AVAILABLE DATA ->
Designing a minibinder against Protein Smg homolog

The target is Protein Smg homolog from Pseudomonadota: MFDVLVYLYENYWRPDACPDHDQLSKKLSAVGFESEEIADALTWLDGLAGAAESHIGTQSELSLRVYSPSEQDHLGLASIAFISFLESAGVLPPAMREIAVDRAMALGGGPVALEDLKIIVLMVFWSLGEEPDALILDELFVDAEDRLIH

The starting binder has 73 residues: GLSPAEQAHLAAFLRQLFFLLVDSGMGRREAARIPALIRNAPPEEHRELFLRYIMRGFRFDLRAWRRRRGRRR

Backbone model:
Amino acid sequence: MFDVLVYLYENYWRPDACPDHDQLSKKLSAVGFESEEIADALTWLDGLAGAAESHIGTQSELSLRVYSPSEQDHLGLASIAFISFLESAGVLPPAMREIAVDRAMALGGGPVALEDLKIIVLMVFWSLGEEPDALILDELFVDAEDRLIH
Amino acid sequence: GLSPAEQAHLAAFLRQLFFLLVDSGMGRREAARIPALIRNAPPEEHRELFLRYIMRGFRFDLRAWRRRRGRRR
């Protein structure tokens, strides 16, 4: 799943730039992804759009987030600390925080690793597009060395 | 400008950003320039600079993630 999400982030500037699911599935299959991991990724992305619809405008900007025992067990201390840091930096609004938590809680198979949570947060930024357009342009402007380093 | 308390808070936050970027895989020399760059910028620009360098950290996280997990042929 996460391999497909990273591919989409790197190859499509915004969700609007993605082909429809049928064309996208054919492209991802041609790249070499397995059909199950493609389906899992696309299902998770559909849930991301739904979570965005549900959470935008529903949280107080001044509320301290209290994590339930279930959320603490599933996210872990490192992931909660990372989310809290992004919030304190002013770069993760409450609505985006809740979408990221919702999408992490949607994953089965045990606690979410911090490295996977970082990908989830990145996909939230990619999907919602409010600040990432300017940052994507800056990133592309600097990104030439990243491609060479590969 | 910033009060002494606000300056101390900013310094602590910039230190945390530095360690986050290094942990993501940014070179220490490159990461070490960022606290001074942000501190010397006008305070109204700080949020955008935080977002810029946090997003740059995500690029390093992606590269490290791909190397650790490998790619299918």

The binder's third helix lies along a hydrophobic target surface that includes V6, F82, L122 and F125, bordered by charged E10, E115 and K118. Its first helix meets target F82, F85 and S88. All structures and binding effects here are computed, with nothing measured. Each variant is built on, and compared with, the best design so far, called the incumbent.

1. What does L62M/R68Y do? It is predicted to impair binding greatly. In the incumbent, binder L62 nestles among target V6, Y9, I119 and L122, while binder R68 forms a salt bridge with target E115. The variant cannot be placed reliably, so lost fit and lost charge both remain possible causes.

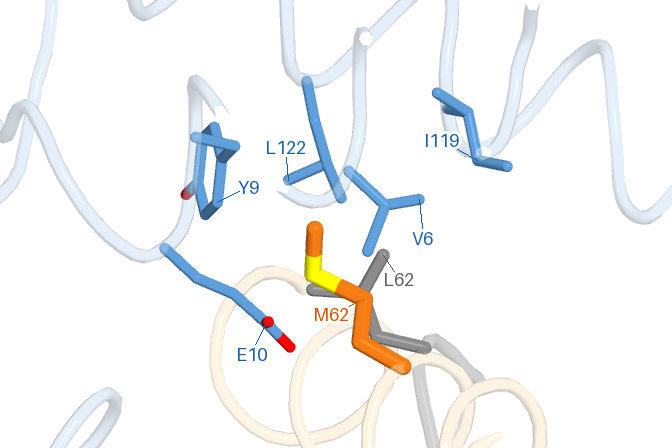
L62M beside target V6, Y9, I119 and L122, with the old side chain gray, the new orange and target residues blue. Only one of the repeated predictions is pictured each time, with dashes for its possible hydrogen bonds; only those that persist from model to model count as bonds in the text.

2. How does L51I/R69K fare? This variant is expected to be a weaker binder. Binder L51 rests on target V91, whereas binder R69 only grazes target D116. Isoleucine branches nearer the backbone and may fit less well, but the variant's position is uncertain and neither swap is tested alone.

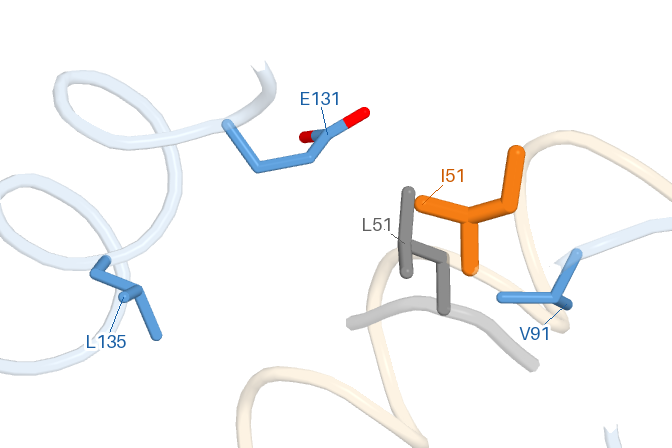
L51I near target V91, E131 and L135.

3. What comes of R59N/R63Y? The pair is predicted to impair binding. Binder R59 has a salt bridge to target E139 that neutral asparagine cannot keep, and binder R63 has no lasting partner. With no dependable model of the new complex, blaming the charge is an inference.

PROBLEM TO SOLVE ->
Copy the records exactly. Skip any pictures.

RESULT OF THIS TASK ->
Designing a minibinder against Protein Smg homolog

The target is Protein Smg homolog from Pseudomonadota: MFDVLVYLYENYWRPDACPDHDQLSKKLSAVGFESEEIADALTWLDGLAGAAESHIGTQSELSLRVYSPSEQDHLGLASIAFISFLESAGVLPPAMREIAVDRAMALGGGPVALEDLKIIVLMVFWSLGEEPDALILDELFVDAEDRLIH

The starting binder has 73 residues: GLSPAEQAHLAAFLRQLFFLLVDSGMGRREAARIPALIRNAPPEEHRELFLRYIMRGFRFDLRAWRRRRGRRR

Backbone model:
Amino acid sequence: MFDVLVYLYENYWRPDACPDHDQLSKKLSAVGFESEEIADALTWLDGLAGAAESHIGTQSELSLRVYSPSEQDHLGLASIAFISFLESAGVLPPAMREIAVDRAMALGGGPVALEDLKIIVLMVFWSLGEEPDALILDELFVDAEDRLIH
Amino acid sequence: GLSPAEQAHLAAFLRQLFFLLVDSGMGRREAARIPALIRNAPPEEHRELFLRYIMRGFRFDLRAWRRRRGRRR
């Protein structure tokens, strides 16, 4: 799943730039992804759009987030600390925080690793597009060395 | 400008950003320039600079993630 999400982030500037699911599935299959991991990724992305619809405008900007025992067990201390840091930096609004938590809680198979949570947060930024357009342009402007380093 | 308390808070936050970027895989020399760059910028620009360098950290996280997990042929 996460391999497909990273591919989409790197190859499509915004969700609007993605082909429809049928064309996208054919492209991802041609790249070499397995059909199950493609389906899992696309299902998770559909849930991301739904979570965005549900959470935008529903949280107080001044509320301290209290994590339930279930959320603490599933996210872990490192992931909660990372989310809290992004919030304190002013770069993760409450609505985006809740979408990221919702999408992490949607994953089965045990606690979410911090490295996977970082990908989830990145996909939230990619999907919602409010600040990432300017940052994507800056990133592309600097990104030439990243491609060479590969 | 910033009060002494606000300056101390900013310094602590910039230190945390530095360690986050290094942990993501940014070179220490490159990461070490960022606290001074942000501190010397006008305070109204700080949020955008935080977002810029946090997003740059995500690029390093992606590269490290791909190397650790490998790619299918």

The binder's third helix lies along a hydrophobic target surface that includes V6, F82, L122 and F125, bordered by charged E10, E115 and K118. Its first helix meets target F82, F85 and S88. All structures and binding effects here are computed, with nothing measured. Each variant is built on, and compared with, the best design so far, called the incumbent.

1. What does L62M/R68Y do? It is predicted to impair binding greatly. In the incumbent, binder L62 nestles among target V6, Y9, I119 and L122, while binder R68 forms a salt bridge with target E115. The variant cannot be placed reliably, so lost fit and lost charge both remain possible causes.

L62M beside target V6, Y9, I119 and L122, with the old side chain gray, the new orange and target residues blue. Only one of the repeated predictions is pictured each time, with dashes for its possible hydrogen bonds; only those that persist from model to model count as bonds in the text.

2. How does L51I/R69K fare? This variant is expected to be a weaker binder. Binder L51 rests on target V91, whereas binder R69 only grazes target D116. Isoleucine branches nearer the backbone and may fit less well, but the variant's position is uncertain and neither swap is tested alone.

L51I near target V91, E131 and L135.

3. What comes of R59N/R63Y? The pair is predicted to impair binding. Binder R59 has a salt bridge to target E139 that neutral asparagine cannot keep, and binder R63 has no lasting partner. With no dependable model of the new complex, blaming the charge is an inference.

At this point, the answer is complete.